In computer science, automatic programming is a type of computer programming in which some mechanism generates a computer program,[circular definition] to allow human programmers to write the code at a higher abstraction level.

There has been little agreement on the precise definition of automatic programming, mostly because its meaning has changed over time. David Parnas, tracing the history of "automatic programming" in published research, noted that in the 1940s it described automation of the manual process of punching paper tape. Later it referred to translation of high-level programming languages like Fortran and ALGOL. One of the earliest programs identifiable as a compiler is named Autocode. Parnas concluded that "automatic programming has always been a euphemism for programming in a higher-level language than was then available to the programmer."

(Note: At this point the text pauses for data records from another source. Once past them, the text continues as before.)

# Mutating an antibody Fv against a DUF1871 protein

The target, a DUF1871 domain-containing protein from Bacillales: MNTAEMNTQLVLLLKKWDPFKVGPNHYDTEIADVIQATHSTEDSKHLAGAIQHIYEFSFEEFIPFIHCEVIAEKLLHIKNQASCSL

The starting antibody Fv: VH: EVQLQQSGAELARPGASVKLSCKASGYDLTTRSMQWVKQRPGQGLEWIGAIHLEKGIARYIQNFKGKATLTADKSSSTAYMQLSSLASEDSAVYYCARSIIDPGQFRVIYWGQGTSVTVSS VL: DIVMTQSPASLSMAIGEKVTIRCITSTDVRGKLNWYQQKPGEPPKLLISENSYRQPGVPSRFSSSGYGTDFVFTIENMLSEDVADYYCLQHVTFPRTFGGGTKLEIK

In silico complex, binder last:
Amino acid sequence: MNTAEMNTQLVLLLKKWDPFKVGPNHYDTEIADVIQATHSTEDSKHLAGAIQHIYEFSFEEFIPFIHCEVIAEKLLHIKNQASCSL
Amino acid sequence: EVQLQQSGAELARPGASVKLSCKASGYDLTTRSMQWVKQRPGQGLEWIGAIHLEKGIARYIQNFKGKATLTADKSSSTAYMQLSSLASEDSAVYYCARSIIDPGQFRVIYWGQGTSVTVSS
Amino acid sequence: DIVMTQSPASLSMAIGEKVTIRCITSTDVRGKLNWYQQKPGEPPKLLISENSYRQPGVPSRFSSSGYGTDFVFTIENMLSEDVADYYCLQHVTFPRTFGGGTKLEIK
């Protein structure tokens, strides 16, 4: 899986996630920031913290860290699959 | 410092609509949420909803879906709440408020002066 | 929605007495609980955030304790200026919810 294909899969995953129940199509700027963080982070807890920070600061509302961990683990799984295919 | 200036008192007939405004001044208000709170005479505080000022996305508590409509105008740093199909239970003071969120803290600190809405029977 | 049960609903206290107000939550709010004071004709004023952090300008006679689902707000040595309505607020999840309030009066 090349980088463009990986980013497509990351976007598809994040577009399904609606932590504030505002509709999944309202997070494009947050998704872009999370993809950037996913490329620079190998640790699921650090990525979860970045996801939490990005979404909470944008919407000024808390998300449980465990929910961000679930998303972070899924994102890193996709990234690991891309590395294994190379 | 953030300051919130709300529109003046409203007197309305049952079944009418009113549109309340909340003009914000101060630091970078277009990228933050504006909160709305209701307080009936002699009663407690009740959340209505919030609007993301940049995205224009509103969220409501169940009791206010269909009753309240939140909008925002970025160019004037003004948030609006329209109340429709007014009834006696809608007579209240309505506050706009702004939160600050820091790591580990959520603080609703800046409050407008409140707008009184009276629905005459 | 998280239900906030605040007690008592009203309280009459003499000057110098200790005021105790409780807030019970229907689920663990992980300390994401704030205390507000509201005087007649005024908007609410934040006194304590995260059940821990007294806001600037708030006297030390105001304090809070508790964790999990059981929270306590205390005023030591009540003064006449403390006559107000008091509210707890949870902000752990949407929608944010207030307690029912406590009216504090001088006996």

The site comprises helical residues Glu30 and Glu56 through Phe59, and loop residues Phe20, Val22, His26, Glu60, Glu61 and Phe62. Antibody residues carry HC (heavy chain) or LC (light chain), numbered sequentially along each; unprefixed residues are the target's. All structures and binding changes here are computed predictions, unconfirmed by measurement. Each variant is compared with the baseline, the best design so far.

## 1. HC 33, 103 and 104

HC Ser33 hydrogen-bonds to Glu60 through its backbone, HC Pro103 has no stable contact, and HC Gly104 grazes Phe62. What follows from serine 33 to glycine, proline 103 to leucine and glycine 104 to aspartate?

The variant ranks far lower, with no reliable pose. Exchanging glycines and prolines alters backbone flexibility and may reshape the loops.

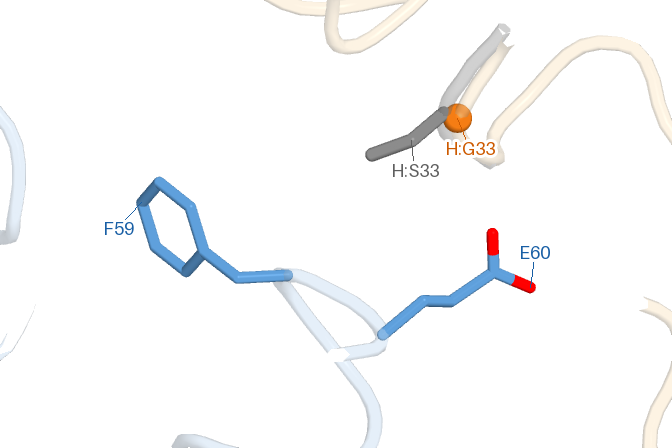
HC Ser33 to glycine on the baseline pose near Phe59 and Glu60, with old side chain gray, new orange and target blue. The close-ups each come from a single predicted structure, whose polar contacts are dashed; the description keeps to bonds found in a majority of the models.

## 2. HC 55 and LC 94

Program synthesis is one type of automatic programming where a procedure is created from scratch, based on mathematical requirements.

Origin

Mildred Koss, an early UNIVAC programmer, explains: "Writing machine code involved several tedious steps—breaking down a process into discrete instructions, assigning specific memory locations to all the commands, and managing the I/O buffers. After following these steps to implement mathematical routines, a sub-routine library, and sorting programs, our task was to look at the larger programming process. We needed to understand how we might reuse tested code and have the machine help in programming. As we programmed, we examined the process and tried to think of ways to abstract these steps to incorporate them into higher-level language. This led to the development of interpreters, assemblers, compilers, and generators—programs designed to operate on or produce other programs, that is, automatic programming."

Generative programming

Generative programming and the related term metaprogramming are concepts whereby programs can be written "to manufacture software components in an automated way" just as automation has improved "production of traditional commodities such as garments, automobiles, chemicals, and electronics."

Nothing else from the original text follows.